Kristen Raddtke and friends at a Calligraphr font workshop that she hosted. | Photo by Jeffery Gleaves / The Verge
Kristen Radtke is creative director at The Verge. “I work with the art team on the overall look and feel of the site across illustrations, photos, and branding,” she explains. “I also design feature stories and custom packages.” One of her favorite software packages is Calligraphr, and so we asked her about it.
What exactly is Calligraphr?
Calligraphr is web-based software that will help you turn your handwriting into a font. You don’t need Photoshop or any image-editing software, just access to a printer to print out one of the templates that Calligraphr provides. You then draw your alphabet using the template. When you’re done, you snap a picture with your phone and then edit the individual letters in Calligraphr. It’s super affordable — you can do a lot with the free version, and full functionality costs $8 for a month or $24 for six months. The payment doesn’t automatically renew, which is great.
When did you first start using Calligraphr?
I’ve tried a bunch of different DIY font makers, and Calligraphr is the easiest to use that I’ve found so far, with the most professional-looking results. In early March, I hosted a fontmaking workshop with some friends as a casual skillshare and an excuse to get together and eat snacks. I did a full sample of my font using Calligraphr to get familiar with it, and it only took me a few hours.

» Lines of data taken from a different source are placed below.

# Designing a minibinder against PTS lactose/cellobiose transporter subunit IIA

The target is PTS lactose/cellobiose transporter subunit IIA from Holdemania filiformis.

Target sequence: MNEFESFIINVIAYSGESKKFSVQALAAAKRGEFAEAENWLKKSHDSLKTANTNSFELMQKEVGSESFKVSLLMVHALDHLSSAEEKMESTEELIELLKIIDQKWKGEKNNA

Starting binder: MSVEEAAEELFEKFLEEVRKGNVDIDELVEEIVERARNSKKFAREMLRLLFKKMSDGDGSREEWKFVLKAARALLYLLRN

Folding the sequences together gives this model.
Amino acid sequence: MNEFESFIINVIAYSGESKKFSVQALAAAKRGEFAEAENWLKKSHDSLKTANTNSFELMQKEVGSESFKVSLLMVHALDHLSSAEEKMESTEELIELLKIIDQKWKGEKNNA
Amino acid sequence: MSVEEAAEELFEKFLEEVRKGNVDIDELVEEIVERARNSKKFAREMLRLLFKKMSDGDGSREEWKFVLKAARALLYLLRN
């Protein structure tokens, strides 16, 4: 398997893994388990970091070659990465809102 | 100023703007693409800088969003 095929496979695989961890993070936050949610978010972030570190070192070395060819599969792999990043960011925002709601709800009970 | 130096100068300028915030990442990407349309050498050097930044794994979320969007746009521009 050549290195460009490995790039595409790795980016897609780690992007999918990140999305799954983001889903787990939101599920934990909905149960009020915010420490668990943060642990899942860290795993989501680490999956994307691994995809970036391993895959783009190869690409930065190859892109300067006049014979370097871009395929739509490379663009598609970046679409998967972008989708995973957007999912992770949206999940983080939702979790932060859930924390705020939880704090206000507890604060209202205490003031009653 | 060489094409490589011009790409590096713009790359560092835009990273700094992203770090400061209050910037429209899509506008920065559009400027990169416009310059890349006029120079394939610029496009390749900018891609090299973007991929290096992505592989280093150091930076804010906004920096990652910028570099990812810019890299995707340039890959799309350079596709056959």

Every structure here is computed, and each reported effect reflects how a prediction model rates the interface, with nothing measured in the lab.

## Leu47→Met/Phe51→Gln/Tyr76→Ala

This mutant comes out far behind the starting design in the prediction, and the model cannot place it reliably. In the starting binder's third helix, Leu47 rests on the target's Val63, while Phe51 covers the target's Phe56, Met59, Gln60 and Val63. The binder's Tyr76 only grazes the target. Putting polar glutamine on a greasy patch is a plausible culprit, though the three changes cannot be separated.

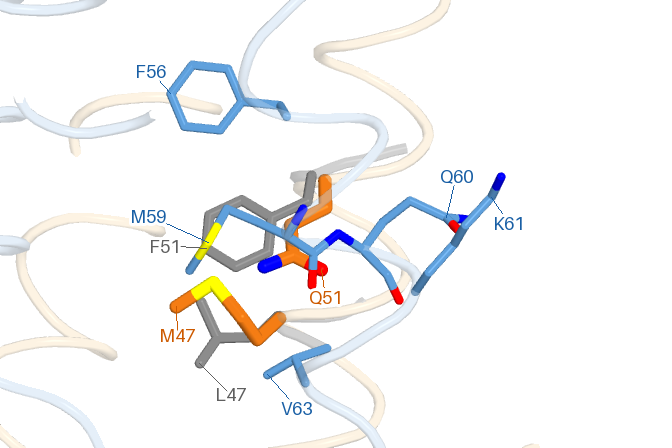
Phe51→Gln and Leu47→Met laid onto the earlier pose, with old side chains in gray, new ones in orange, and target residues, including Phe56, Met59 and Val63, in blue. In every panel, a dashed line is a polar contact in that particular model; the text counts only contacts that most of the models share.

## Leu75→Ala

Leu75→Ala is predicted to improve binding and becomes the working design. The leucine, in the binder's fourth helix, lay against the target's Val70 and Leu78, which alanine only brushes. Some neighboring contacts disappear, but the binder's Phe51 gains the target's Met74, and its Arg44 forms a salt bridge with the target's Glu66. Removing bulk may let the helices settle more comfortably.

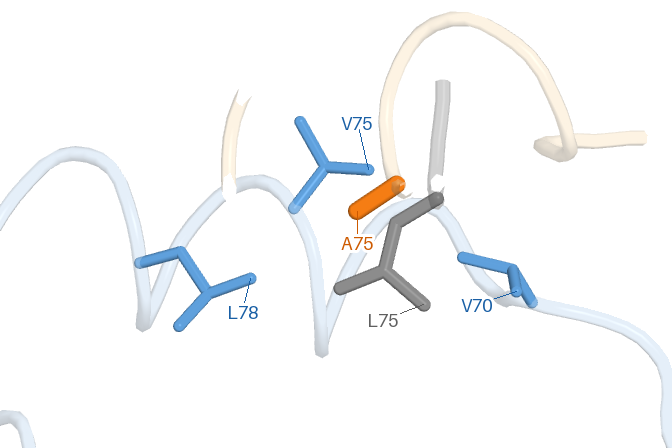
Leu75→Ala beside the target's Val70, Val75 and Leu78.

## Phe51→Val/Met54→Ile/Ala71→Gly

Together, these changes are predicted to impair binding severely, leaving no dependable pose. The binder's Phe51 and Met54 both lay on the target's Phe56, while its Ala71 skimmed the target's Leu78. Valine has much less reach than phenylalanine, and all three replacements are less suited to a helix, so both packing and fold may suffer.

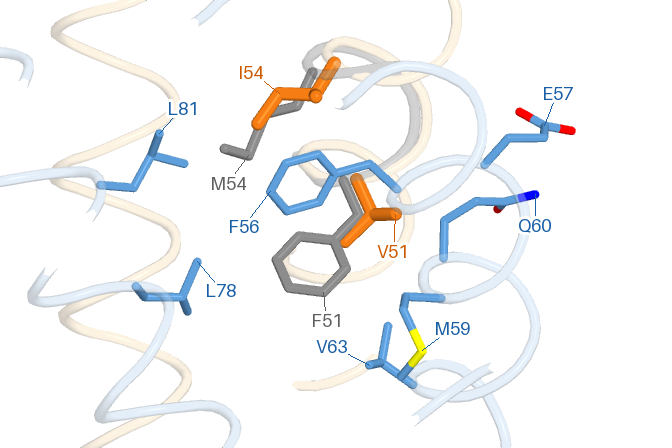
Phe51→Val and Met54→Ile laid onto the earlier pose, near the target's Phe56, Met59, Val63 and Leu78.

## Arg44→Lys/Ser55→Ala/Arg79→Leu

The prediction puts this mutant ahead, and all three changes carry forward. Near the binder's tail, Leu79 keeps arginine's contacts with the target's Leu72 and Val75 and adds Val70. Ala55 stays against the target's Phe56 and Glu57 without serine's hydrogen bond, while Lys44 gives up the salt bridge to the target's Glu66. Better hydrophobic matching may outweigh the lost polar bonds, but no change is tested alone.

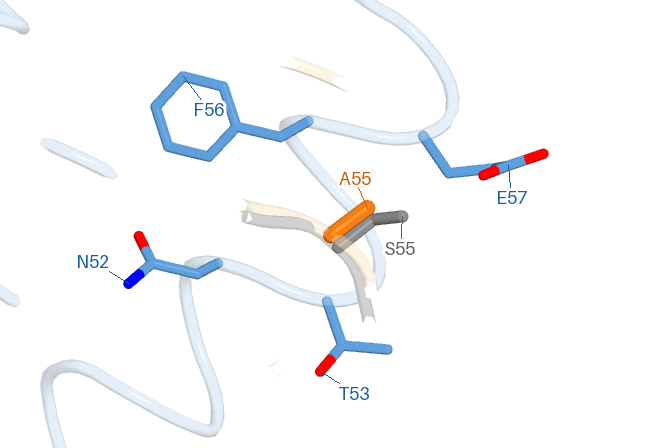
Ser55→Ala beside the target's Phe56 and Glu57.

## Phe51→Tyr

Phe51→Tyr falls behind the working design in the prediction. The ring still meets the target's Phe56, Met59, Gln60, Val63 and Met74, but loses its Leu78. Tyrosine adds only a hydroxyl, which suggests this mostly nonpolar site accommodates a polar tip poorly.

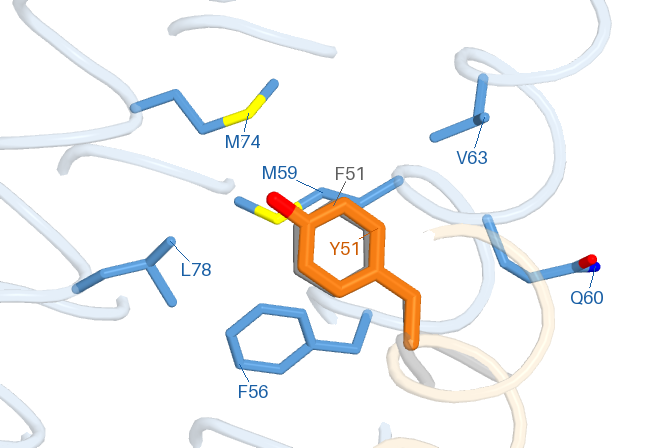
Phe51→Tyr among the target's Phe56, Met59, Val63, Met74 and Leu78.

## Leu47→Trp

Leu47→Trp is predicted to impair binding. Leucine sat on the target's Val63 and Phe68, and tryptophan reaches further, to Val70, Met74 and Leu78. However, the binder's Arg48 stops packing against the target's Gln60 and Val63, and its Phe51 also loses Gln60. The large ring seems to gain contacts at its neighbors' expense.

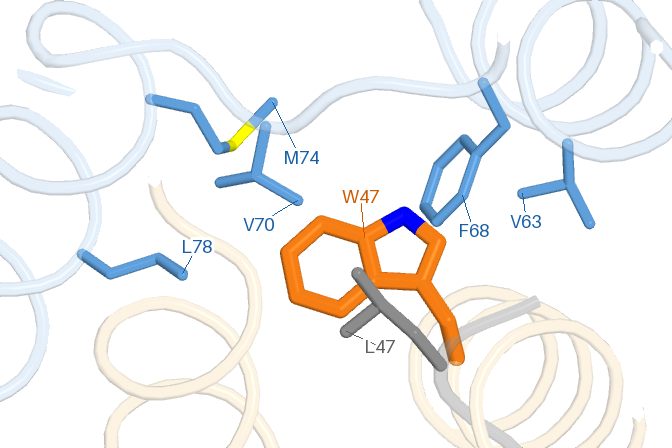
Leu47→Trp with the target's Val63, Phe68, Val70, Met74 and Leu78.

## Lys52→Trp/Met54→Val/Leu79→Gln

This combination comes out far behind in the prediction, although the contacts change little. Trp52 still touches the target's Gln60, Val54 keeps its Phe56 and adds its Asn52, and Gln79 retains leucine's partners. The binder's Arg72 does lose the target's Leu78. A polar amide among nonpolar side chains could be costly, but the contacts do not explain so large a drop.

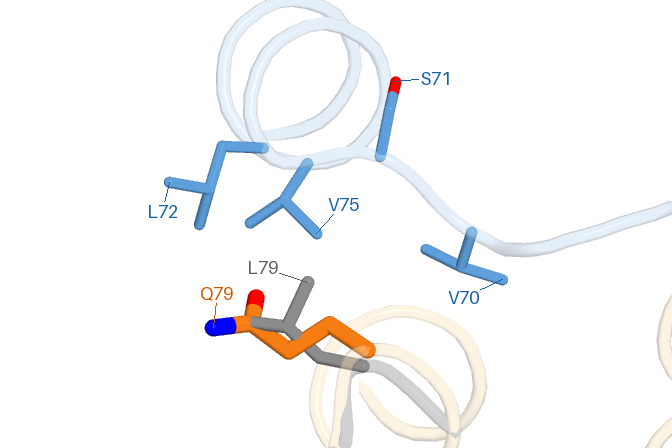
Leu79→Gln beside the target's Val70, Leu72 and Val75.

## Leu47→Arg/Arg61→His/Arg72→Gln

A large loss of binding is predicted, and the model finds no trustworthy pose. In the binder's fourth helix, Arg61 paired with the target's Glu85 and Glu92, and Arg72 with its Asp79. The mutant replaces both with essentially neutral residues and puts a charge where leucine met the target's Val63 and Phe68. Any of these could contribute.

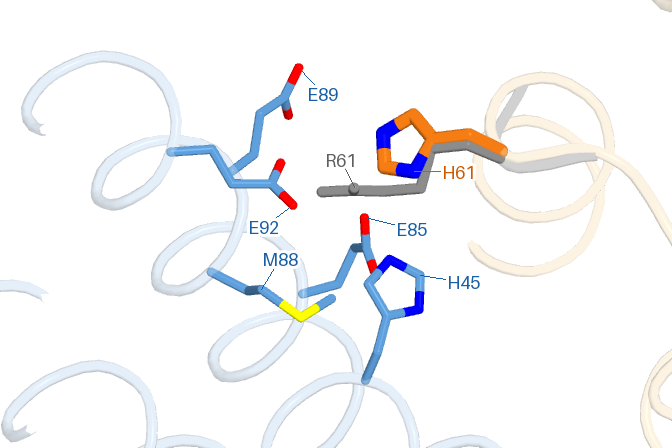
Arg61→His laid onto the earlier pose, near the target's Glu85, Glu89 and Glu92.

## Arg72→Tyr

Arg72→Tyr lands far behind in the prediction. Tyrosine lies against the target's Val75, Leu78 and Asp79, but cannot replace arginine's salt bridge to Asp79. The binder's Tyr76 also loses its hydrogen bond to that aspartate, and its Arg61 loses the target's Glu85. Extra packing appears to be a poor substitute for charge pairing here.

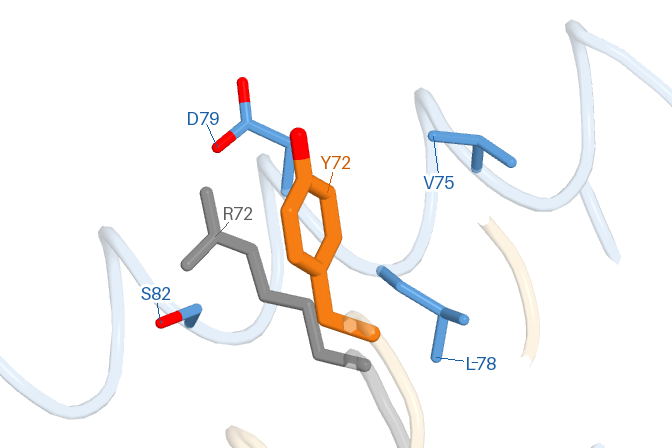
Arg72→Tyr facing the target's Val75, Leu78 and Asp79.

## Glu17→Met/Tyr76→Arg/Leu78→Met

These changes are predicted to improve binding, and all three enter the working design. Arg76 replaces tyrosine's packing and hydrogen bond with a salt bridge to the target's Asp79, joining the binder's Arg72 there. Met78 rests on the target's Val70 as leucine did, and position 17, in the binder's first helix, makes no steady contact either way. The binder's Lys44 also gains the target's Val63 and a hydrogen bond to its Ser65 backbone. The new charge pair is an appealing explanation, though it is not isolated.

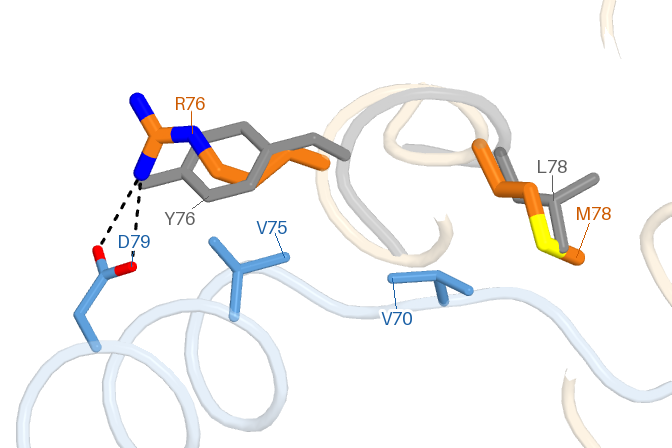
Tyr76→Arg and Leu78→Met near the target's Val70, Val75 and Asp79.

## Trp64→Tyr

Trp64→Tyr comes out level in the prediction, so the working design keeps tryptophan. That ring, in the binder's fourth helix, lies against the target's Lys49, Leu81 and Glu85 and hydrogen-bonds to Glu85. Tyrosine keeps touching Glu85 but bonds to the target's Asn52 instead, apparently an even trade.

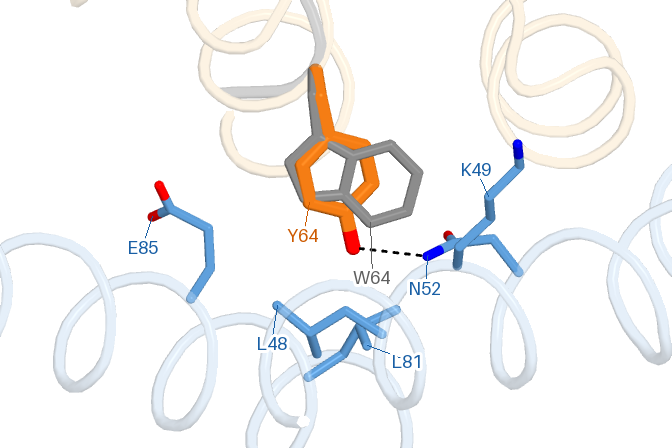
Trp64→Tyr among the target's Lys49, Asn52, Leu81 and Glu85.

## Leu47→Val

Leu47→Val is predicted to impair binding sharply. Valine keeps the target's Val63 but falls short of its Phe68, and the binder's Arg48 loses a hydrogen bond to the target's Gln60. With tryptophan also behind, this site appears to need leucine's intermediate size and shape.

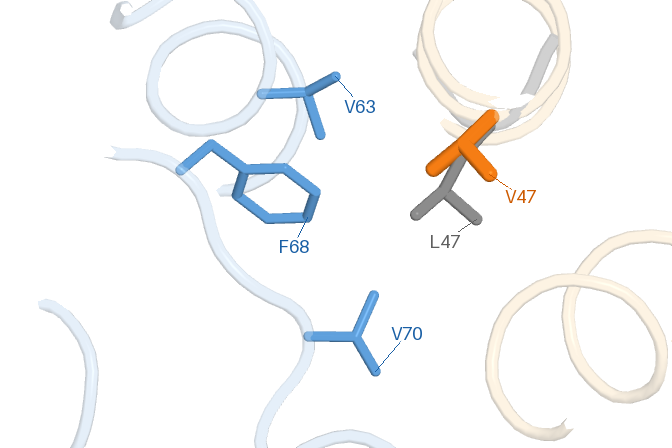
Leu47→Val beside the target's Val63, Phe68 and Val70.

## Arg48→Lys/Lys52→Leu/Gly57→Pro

Each of my friends was able to complete their font in the afternoon (more or less — two said they had to finish cleaning up the files that night before exporting). It was such a fun, breezy project!
Why did you get it?
When I draw comics and graphic stories, I need my handwriting for dialogue, captions, and text. Traditionally, cartoonists would do all this lettering by hand, but a lot of us just turn our handwriting into a font. I have to write really slowly for my handwriting to be legible — my notebooks are truly incomprehensible messes — so lettering digitally is a borderline necessity for me. Prior to using Calligraphr, the last font I made was around 2019 (I can’t remember what software I used), and I knew I needed a tune-up. There were some spacing and kerning problems in that font that I wanted to brush up to make it look more natural and more like real handwriting.

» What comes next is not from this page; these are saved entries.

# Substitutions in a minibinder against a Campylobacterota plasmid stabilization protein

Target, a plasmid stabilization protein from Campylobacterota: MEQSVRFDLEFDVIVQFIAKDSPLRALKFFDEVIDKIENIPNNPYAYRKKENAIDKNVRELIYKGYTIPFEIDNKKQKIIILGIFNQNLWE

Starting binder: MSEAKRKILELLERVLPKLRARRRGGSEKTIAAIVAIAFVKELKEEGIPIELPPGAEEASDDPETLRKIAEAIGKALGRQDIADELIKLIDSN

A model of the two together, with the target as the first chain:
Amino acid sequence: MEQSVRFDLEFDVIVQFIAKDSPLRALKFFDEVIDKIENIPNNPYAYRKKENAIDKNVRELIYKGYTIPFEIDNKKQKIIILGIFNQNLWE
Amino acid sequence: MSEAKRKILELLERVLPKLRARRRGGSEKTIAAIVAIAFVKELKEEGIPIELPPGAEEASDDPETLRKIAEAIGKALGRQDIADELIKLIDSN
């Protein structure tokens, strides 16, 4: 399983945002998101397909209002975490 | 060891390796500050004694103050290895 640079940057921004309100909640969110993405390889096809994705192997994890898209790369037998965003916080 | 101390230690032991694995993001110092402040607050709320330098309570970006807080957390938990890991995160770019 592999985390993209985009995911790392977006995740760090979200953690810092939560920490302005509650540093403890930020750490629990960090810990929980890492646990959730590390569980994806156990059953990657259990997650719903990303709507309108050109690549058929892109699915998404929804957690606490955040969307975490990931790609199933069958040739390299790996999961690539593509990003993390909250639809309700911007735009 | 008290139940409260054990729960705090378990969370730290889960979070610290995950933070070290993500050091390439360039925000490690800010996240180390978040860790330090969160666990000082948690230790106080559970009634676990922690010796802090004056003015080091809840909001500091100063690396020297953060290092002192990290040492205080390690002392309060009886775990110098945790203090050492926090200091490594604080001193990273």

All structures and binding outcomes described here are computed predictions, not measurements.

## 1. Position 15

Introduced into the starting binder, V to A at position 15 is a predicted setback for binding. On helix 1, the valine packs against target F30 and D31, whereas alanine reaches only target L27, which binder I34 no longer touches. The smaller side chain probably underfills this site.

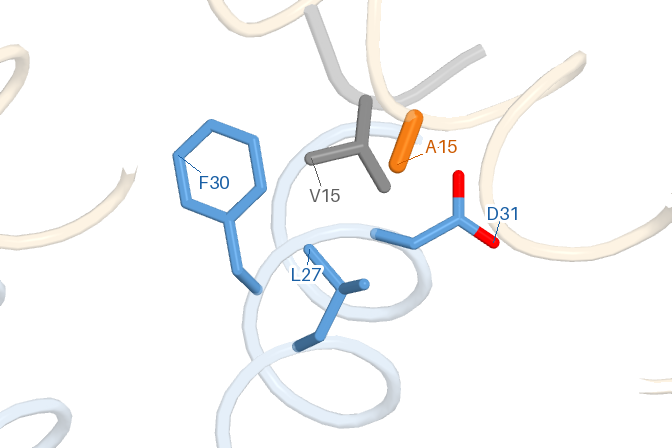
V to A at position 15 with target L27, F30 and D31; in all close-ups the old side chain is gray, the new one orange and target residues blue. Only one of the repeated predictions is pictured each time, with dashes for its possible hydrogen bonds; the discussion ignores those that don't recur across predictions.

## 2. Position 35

What do you like about it?
It’s easy! It’s cheap! It’s fast! For such simple software, you can do a lot of adjustments. You can include variants, so you have multiple letters for a single character, and the font will randomly assign different variants when you type, creating a more hand-drawn effect. It’s helpful to be able to adjust the padding around each individual letter, since all letters need a different amount of space around them in order to look readable and correct. An “O,” for example, has a lot of negative space in its four corners, whereas an “H” has none. So I made the bounding box around the “O” tighter than around the “H” in order for those letters to look correctly spaced when I’m using them in a word or sentence.
The ligature function, which comes with the paid version, is also useful, especially if you write in cursive or link certain letters when you’re writing fast (when I write “ing,” for example, I tend to connect the “n” to the “g,” even if I’m not writing in cursive). The one note here is that you need to make sure you have ligatures enabled in InDesign or Photoshop (or whatever program you’re going to use your font in, after you’re done) for those variations to work.
Is there anything about it that you wish were different, or that you think would improve it?
The letters can take a while to clean up – sometimes there’s a random speck in the background, or one part of the line is a little thin – but the tools are really straightforward. It just takes a bit of getting used to.
Who would you recommend it to?
Anybody who wants a font of their handwriting, regardless of your design/technical ability. You can use it for professional purposes or just for fun – I’m thinking about using it to send out birthday cards, because I love mail but hate writing by hand (and I get so sloppy that people probably can’t read what I write, anyway).